For the next several months we were in and out of TCH for check ups, echos, and Josh was admitted on a few occasions. We were watching and waiting to see if his aorta, which was still had some significant stenosis, would grow with him, or if he would need another surgery.
I got use to being at TCH. I knew my way around all the cardiac floors & knew where the easiest parking was. It was a home away from home for Josh's first year. At 7 months, Dr. Macicek had to deliver some bad news. Josh's aorta was not getting better, rather it was becoming worse. Doctors Macicek and Niche told me that Josh would need another surgery.
This time, instead of a posterolateral thoracotomy (a surgical procedure to gain access to the heart from the back, with an incision just below the left shoulder blade), Josh would need open heart surgery. My heart sank. I imagined the heart lung bypass. The thought of Josh's heart being stopped for hours flooded my mind. The thought of the surgeon trying to restart his heart after the delicate repairs were completed invaded my brain like a cancer.
When I imagined a heart surgery prior to Josh's heart surgeries, I thought of surgery on something the size of my fist. I quickly realized that this was not a surgery on an adult sized heart. This was surgery on a tiny heart. A heart the size of a strawberry. An aorta the size of a piece of macaroni, that was so delicate and fragile, exact precision was paramount. If sutures tore the aorta, even slightly, Josh could bleed out within minutes... if that long.
I began to cry. I felt terribly for Dr. Macicek. He had been with Josh since the day we arrived at TCH. It had to be difficult for him too.
Just before his 8 month birthday, Josh underwent open heart surgery for another repair to his aorta. Surgeon Jeffery Heinle performed both of Josh's surgeries. He is one of the best congenital heart surgeons in the world. The congenital heart surgery team at TCH, led by Dr. Charles Fraser, is where people travel vast distances to receive world renowned care. This surgery was far more complex than the first. Though the surgery was a success, Josh suffered several complications afterward. He was in the CVICU longer this time, to manage his difficulty breathing and a strider caused by temporary paralysis of one of his vocal cords.
Now, at age 2, Josh is the picture of health. He runs, he plays, he loves the beach, he does everything any other 2 year old child would do. He sports a scar down the length of his beautiful chest, and one under his left shoulder blade as reminders of what he has been through.
I notice people at the beach looking at his scars, likely wondering what happened. I'm always happy to explain it to them because Josh is a survivor. I am proud of his scars for that reason. We celebrate his surgical anniversaries because he is a fighter. We thank God for him everyday. Now, it's hard to believe I ever thought we could lose him.

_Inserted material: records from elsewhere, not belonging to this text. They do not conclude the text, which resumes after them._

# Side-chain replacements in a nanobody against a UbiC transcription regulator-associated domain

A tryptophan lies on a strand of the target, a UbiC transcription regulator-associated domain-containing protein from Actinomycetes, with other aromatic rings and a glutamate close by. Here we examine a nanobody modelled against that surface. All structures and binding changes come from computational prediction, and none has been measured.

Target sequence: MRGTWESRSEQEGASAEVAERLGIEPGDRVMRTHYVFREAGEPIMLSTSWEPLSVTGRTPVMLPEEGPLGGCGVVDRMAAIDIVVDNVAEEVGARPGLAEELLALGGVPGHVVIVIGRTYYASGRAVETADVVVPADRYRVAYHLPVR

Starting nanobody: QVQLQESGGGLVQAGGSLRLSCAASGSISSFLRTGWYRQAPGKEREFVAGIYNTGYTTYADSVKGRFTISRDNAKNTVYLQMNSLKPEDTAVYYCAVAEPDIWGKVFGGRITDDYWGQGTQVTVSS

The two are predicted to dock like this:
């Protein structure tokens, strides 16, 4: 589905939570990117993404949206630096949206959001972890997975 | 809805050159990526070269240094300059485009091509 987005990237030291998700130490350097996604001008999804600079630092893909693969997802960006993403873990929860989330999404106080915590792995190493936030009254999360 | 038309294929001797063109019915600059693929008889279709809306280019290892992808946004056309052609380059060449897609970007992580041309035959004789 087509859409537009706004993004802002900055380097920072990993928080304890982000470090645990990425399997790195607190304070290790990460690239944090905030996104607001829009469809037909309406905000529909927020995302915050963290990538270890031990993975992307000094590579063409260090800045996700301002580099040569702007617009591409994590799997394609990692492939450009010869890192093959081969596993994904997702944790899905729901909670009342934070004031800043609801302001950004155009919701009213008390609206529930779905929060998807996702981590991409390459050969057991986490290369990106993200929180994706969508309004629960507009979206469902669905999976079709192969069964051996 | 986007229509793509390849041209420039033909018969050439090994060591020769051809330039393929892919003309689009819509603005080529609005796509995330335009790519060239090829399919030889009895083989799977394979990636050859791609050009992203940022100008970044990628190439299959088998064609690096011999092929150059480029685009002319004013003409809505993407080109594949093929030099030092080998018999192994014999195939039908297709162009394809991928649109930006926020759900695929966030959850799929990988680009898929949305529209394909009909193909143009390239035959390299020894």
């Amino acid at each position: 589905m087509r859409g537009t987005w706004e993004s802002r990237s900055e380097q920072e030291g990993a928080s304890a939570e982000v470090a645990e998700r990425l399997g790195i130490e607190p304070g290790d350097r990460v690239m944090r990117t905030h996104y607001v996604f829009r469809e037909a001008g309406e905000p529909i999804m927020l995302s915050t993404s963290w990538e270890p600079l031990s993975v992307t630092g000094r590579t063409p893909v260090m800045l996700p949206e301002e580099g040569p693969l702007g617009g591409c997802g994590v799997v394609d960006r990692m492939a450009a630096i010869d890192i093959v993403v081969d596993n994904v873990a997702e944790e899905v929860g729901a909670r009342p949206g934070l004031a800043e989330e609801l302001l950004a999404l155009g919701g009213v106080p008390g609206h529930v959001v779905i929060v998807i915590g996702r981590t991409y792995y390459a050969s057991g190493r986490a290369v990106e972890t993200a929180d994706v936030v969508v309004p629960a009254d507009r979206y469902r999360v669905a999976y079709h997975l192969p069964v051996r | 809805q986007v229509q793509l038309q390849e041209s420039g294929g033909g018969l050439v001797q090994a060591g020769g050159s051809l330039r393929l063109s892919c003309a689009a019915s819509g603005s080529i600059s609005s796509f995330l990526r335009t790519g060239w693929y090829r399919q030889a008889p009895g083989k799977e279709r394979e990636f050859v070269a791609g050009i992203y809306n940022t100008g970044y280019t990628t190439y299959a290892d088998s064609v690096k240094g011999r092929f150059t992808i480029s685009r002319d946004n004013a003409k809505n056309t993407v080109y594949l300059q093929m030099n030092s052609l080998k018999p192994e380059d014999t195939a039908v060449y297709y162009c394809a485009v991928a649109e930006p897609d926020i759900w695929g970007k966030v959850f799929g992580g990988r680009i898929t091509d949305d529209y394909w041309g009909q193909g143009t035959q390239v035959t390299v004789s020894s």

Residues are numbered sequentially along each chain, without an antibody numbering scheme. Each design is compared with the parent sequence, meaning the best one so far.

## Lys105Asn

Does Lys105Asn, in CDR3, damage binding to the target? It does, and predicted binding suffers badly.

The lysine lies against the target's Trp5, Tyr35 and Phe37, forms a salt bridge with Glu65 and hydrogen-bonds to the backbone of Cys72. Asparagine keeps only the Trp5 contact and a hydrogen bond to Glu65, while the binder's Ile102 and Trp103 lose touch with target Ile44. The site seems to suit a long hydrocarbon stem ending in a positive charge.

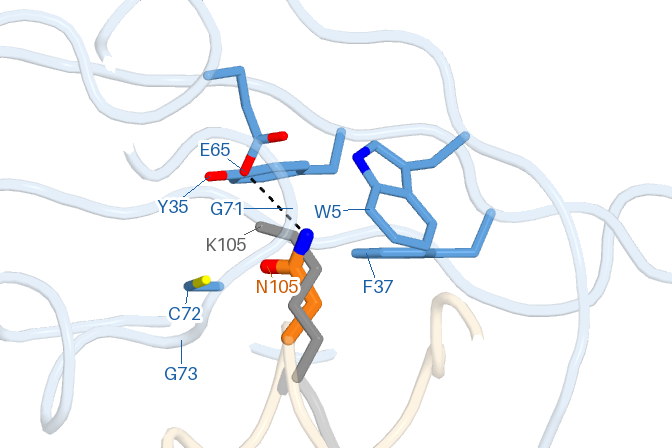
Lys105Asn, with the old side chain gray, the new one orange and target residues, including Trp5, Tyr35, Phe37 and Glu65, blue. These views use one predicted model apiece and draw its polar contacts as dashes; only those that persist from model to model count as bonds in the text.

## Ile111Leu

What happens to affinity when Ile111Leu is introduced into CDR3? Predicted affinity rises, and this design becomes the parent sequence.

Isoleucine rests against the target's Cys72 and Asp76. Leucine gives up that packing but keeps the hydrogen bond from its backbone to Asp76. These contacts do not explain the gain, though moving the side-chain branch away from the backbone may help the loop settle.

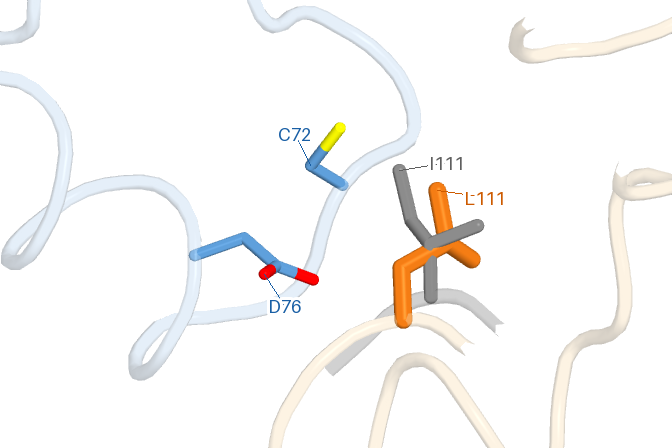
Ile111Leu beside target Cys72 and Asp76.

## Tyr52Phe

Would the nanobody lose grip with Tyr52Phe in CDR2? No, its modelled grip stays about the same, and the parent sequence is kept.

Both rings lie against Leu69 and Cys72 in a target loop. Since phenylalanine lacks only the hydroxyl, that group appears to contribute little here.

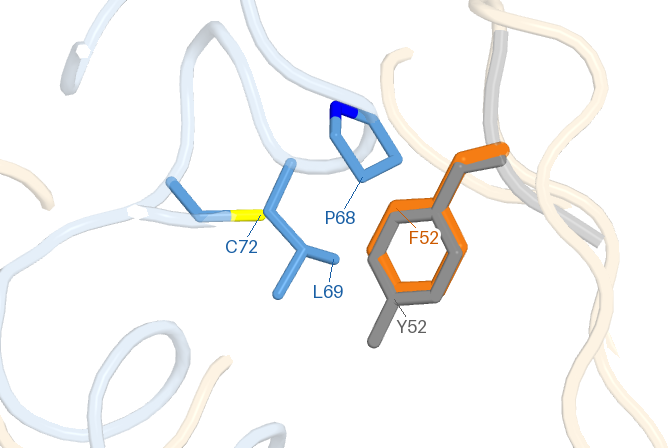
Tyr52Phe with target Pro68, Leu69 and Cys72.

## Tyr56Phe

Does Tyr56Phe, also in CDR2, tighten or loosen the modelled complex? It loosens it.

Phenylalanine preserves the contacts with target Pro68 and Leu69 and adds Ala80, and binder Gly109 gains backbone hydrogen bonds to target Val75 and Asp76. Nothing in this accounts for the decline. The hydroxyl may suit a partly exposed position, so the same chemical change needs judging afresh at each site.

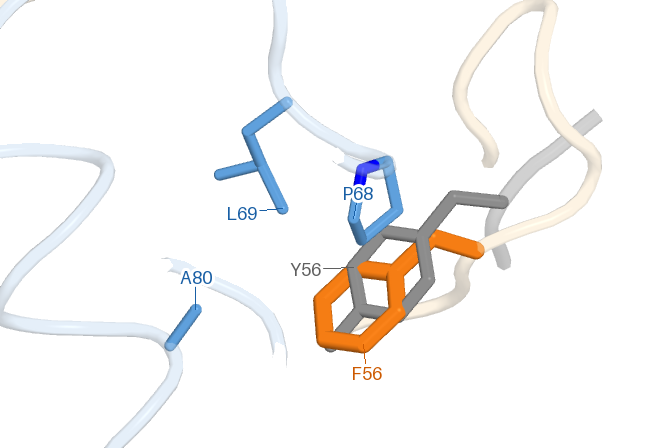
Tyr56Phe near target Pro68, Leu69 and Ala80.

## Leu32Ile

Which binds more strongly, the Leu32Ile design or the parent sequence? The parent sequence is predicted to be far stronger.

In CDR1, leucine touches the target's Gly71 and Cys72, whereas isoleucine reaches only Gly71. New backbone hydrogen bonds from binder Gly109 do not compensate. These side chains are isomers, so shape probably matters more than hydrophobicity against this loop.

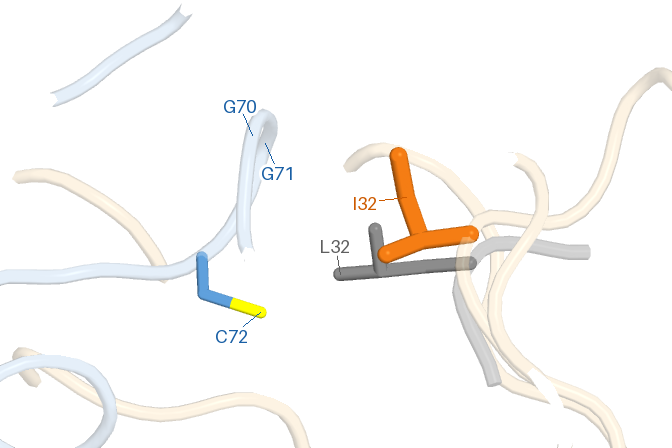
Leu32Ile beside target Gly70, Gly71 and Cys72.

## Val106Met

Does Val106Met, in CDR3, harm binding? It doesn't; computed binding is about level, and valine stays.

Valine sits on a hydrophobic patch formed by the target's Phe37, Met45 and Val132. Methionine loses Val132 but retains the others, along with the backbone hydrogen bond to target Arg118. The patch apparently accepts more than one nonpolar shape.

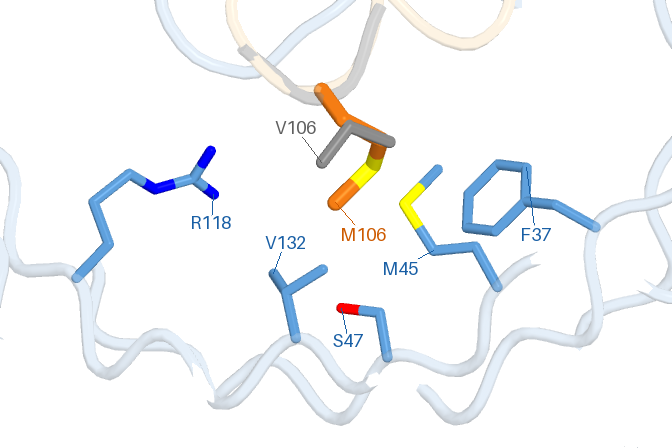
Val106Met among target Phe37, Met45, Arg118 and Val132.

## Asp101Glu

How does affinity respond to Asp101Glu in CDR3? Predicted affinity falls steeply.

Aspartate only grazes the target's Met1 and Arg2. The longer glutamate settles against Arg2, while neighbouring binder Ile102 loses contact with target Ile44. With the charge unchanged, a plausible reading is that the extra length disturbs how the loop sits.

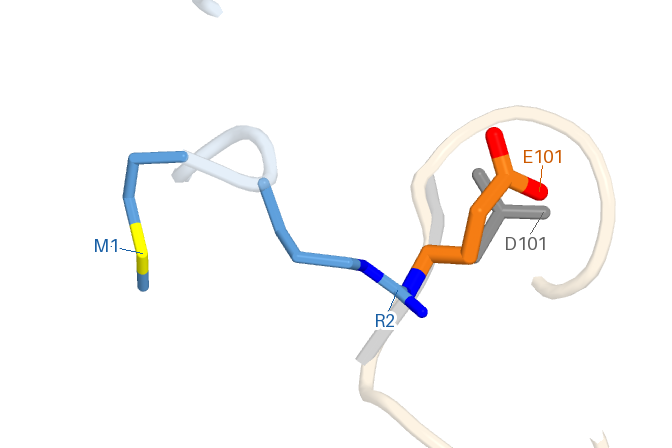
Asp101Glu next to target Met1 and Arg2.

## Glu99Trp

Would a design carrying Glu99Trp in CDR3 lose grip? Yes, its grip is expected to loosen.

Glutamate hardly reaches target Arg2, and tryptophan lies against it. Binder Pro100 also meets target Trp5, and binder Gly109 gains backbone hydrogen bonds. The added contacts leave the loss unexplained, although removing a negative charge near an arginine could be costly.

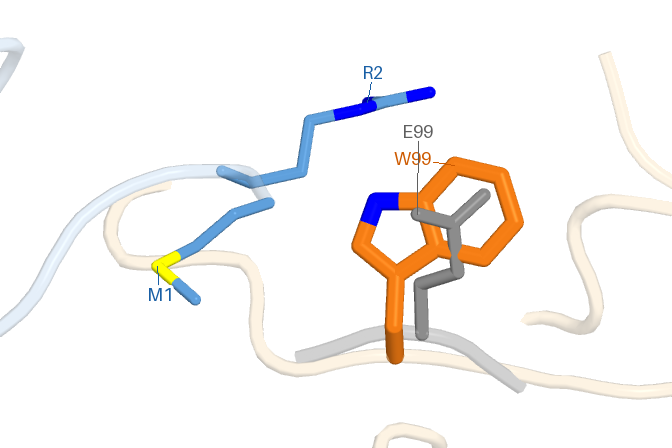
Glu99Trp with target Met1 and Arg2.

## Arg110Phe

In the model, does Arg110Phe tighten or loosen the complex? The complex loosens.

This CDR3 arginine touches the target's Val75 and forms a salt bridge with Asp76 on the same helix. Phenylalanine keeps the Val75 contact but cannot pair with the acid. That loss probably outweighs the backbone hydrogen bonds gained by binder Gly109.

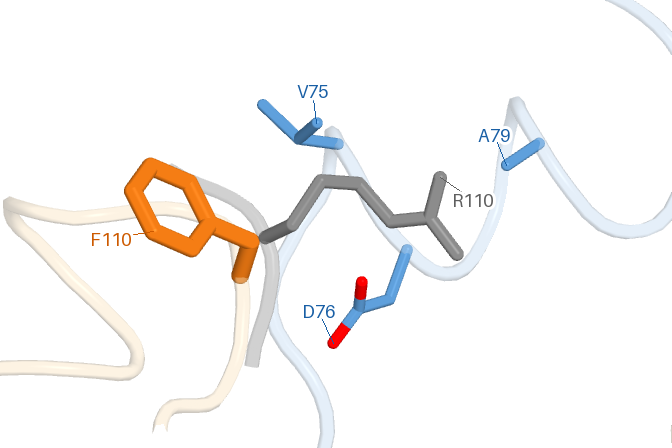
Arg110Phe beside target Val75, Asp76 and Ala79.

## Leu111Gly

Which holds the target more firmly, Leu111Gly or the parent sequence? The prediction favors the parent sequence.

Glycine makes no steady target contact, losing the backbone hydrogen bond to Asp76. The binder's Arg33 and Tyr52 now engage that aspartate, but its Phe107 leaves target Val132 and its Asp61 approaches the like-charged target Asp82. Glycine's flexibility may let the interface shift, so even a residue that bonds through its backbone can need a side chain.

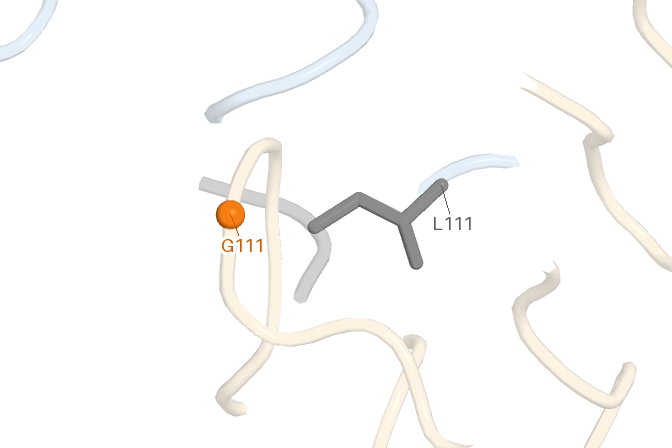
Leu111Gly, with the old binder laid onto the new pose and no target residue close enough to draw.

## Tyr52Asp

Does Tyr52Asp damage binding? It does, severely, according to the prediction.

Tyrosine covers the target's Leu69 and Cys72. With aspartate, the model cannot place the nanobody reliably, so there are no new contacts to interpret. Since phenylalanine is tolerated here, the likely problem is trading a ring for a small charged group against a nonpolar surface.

Josh will never have a normal heart. He still has a bicuspid aortic valve, sub-aortic valve stenosis, and mitral valve stenosis, which the cardiologists watch carefully. We don't know when his next surgery will be, but I know that my son is a fighter, a survivor, and my little superhero.
Josh, we love you, and we are so proud of you. You are our hero. You have fought and survived. You are a true miracle.
This is why I beg every expectant mother to request a simply pulse oximetry test for her newborn baby. This measures the oxygen saturation of the blood. There is no poking, prodding, or blood draws. It's the little red light clip that they put on someone's finger in the hospital. It's cost effective, it's quick & easy. It would mean the difference between life & death for the 1 in 100 babies that are born with a congenital heart defect.